With the establishment of machine learning (ML) techniques in the scientific community, the construction of ML potential energy surfaces (ML-PES) has become a standard process in physics and chemistry. So far, improvements in the construction of ML-PES models have been conducted independently, creating an initial hurdle for new users to overcome and complicating the reproducibility of results. Aiming to reduce the bar for the extensive use of ML-PES, we introduce Asparagus, a software package encompassing the different parts into one coherent implementation that allows an autonomous, user-guided construction of ML-PES models. Asparagus combines capabilities of initial data sampling with interfaces to ab initio calculation programs, ML model training, as well as model evaluation and its application within other codes such as ASE or CHARMM. The functionalities of the code are illustrated in different examples, including the dynamics of small molecules, the representation of reactive potentials in organometallic compounds, and atom diffusion on periodic surface structures. The modular framework of Asparagus is designed to allow simple implementations of further ML-related methods and models to provide constant user-friendly access to state-of-the-art ML techniques.

Program summary

Program Title: Asparagus

CPC Library link to program files: https://doi.org/10.17632/9w9xw7mp2h.1

Developer's repository link: https://github.com/MMunibas/Asparagus

Licensing provisions: MIT

Programming language: Python

Supplementary material: Access to Documentation at https://asparagus-bundle.readthedocs.io

Nature of problem: Constructing machine-learning (ML) based potential energy surfaces (PESs) for atomistic simulations is a multi-step process that requires a broad knowledge in quantum chemistry, nuclear dynamics and programming. So far, efforts mainly focused on developing and improving ML model architectures. However, there was less effort spent on providing tools for consistent and reproducible workflows that support the construction of ML-PES for a variety of chemical systems for the broader science community.

Solution method: Asparagus is a program package written in Python that provides a streamlined and extensible workflow with a user-friendly command structure to support the construction of ML-PESs. This is achieved by bundling and linking data generation and sampling techniques, data management, model training, testing and evaluation tools into one modular, comprehensive workflow including interfaces to other simulation packages for the application of the ML-PESs. By lowering the entrance barriers especially for new users, Asparagus supports the generation and adjustment of ML-PESs that allow an increased focus on the physico-chemical evaluation of the chemical system or application in molecular dynamics simulations.

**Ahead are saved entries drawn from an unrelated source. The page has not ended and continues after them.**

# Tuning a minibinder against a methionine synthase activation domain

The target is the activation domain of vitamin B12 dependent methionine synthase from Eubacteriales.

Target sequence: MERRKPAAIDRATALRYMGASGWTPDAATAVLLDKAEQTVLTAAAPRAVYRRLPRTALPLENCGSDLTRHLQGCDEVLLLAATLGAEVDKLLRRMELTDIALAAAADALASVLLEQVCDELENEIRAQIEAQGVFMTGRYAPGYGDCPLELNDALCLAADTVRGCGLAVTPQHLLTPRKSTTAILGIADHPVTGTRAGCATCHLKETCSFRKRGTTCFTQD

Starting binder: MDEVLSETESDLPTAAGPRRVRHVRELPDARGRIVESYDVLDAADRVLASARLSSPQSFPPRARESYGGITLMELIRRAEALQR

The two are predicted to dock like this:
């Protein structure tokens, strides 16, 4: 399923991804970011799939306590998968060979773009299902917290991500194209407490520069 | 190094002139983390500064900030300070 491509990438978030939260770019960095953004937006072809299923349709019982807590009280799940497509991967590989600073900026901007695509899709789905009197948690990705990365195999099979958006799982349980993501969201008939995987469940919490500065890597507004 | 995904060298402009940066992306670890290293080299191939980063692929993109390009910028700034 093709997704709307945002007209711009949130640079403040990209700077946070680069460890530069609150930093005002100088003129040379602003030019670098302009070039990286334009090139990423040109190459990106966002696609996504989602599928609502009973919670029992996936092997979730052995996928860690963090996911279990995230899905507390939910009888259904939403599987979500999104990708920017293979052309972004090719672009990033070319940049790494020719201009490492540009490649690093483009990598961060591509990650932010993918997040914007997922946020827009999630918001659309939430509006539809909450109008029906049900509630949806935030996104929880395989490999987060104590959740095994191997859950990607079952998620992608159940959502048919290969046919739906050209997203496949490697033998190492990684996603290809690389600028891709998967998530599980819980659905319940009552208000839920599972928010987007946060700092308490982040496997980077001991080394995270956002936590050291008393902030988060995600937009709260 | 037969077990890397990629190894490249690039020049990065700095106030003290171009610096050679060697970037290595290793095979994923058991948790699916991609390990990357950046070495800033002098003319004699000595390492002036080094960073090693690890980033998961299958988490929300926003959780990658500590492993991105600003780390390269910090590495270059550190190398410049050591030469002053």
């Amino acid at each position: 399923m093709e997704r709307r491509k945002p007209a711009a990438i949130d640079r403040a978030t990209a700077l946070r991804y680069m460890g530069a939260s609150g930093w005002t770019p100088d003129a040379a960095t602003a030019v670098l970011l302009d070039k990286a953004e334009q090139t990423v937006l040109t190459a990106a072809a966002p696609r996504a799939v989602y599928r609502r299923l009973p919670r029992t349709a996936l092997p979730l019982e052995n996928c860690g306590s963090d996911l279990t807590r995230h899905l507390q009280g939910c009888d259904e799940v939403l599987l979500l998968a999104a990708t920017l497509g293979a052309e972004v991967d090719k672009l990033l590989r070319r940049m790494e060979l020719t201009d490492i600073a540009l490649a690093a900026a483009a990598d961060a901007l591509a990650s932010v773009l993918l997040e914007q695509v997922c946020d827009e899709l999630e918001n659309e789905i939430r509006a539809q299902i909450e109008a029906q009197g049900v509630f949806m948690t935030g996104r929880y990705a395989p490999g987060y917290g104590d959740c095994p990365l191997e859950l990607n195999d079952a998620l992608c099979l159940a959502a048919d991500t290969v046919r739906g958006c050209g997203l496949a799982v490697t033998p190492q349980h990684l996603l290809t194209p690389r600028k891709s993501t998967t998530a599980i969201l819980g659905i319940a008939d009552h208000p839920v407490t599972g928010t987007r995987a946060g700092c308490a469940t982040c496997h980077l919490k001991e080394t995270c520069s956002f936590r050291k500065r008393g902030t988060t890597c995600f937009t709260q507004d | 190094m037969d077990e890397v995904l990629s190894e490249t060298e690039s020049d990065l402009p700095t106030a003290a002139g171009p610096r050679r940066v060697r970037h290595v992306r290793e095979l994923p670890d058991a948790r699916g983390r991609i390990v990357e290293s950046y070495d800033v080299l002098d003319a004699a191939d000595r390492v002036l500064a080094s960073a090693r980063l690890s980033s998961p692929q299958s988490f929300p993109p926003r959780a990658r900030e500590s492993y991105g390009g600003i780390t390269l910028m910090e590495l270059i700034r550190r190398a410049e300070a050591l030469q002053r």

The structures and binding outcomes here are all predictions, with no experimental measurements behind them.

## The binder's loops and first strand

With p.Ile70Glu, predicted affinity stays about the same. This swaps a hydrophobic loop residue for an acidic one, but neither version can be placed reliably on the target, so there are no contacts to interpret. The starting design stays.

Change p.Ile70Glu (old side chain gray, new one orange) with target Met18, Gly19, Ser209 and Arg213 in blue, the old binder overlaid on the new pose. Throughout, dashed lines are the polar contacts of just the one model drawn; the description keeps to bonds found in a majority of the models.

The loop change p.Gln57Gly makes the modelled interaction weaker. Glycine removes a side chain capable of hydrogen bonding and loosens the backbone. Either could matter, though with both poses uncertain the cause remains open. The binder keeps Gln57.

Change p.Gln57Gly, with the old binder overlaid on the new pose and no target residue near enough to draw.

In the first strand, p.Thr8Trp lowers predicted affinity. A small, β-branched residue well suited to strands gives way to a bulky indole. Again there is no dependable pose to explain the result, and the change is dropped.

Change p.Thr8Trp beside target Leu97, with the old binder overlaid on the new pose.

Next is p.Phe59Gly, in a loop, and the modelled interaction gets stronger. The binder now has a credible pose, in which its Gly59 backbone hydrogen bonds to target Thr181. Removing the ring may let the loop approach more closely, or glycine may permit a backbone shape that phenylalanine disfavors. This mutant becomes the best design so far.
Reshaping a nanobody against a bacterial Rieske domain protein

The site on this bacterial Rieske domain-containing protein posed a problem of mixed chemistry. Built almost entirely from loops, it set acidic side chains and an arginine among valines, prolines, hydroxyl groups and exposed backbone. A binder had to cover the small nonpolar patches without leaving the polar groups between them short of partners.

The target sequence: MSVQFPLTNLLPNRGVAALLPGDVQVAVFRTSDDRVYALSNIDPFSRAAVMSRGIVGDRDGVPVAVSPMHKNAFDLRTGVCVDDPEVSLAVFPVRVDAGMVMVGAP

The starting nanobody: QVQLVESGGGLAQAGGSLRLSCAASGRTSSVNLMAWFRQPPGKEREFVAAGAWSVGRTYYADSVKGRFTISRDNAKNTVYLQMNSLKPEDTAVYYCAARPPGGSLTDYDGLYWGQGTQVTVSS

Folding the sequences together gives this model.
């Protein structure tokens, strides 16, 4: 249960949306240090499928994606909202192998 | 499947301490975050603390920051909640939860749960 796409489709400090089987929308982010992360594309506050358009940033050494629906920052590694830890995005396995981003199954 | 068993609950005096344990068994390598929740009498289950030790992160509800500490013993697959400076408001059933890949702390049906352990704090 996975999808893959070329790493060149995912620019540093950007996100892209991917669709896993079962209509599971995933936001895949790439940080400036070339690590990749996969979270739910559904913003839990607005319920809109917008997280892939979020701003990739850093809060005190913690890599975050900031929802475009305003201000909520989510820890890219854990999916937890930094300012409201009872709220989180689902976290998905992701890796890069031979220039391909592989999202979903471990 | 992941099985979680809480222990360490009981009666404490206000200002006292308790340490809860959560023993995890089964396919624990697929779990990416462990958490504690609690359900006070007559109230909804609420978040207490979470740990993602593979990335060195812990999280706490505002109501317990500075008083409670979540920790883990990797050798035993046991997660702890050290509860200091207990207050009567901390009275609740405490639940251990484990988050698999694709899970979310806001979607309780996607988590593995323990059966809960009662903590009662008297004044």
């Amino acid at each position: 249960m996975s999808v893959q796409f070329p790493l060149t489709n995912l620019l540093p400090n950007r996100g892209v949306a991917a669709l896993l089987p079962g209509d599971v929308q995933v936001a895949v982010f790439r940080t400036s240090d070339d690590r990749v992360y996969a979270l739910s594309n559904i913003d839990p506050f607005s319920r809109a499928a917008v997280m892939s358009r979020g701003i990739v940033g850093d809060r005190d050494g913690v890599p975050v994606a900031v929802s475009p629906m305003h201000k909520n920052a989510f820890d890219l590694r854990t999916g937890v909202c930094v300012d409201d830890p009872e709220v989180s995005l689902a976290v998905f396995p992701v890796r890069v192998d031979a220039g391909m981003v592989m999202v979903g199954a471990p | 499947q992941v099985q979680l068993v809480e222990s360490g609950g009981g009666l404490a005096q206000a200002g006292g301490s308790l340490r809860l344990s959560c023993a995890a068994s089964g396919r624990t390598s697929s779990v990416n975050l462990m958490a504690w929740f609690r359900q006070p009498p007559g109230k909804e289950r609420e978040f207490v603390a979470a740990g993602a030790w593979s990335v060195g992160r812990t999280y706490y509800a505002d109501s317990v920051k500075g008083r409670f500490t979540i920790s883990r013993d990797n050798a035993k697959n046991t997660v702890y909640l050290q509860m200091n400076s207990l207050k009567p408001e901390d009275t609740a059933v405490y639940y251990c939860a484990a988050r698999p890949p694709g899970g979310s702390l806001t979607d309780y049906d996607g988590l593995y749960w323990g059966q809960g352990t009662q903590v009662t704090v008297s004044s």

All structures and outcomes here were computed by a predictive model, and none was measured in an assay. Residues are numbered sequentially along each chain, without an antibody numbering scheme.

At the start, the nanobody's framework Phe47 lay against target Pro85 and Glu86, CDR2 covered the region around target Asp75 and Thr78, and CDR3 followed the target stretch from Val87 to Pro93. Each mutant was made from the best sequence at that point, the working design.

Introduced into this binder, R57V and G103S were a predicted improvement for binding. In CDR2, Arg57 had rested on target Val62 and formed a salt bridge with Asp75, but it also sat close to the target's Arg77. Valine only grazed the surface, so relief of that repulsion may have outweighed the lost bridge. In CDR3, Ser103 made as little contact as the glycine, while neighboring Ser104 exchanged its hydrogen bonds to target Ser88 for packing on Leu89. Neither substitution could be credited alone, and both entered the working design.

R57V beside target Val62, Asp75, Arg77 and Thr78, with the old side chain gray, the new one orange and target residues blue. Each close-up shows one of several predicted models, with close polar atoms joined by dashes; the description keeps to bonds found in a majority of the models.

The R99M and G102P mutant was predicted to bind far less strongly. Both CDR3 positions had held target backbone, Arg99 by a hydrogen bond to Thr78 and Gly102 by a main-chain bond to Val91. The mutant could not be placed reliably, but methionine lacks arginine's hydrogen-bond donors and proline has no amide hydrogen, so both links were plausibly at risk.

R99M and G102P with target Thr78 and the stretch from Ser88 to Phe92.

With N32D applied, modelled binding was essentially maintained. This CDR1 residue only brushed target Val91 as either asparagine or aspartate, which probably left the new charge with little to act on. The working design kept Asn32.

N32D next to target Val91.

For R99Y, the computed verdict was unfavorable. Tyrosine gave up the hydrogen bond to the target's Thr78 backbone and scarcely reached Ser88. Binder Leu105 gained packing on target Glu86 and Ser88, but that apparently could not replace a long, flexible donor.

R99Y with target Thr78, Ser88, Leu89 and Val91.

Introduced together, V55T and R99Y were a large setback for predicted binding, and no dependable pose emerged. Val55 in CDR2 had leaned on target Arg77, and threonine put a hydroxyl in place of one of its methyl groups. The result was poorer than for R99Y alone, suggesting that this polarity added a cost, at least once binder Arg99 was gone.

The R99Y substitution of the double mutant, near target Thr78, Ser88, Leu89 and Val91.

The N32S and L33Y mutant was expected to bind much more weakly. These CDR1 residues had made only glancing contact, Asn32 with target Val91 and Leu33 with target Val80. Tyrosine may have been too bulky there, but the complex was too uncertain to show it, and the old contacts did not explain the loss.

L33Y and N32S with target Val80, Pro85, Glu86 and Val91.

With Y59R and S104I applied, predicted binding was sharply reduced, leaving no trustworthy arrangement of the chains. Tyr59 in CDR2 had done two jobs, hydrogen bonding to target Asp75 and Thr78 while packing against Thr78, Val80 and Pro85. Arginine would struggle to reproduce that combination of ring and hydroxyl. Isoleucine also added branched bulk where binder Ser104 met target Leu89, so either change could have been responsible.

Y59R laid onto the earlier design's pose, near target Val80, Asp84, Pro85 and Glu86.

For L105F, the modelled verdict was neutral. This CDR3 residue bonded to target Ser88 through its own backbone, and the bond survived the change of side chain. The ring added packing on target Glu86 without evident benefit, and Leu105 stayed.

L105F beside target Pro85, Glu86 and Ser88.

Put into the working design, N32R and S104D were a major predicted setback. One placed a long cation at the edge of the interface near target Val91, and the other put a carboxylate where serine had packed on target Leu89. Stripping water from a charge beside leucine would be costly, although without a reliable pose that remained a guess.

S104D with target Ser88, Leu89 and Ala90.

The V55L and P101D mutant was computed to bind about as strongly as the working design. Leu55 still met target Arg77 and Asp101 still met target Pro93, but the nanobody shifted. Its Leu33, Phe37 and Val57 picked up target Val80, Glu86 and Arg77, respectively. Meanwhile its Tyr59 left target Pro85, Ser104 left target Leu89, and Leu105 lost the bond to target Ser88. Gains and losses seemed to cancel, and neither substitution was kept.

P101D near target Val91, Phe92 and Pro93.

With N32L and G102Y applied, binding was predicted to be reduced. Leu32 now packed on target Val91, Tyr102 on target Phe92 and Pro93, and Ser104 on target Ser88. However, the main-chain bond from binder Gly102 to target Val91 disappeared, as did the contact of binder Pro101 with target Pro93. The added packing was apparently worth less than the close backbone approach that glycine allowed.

Additional comments including restrictions and unusual features: Asparagus is a modular package written in Python providing an underlying structure for further extensions and maintenance. Currently, methods based on message-passing neural network (NN) models using the PyTorch Python package are available. Additions of new models and interfaces to already implemented modules are possible. The NN architecture and hyperparameters are stored in a global configuration module and as a json file for documentation. Except for essential input information, default input parameters are used if not specifically defined otherwise, which allows a quick setup for the construction of a ML-PES but also the fine-tuning for specific needs.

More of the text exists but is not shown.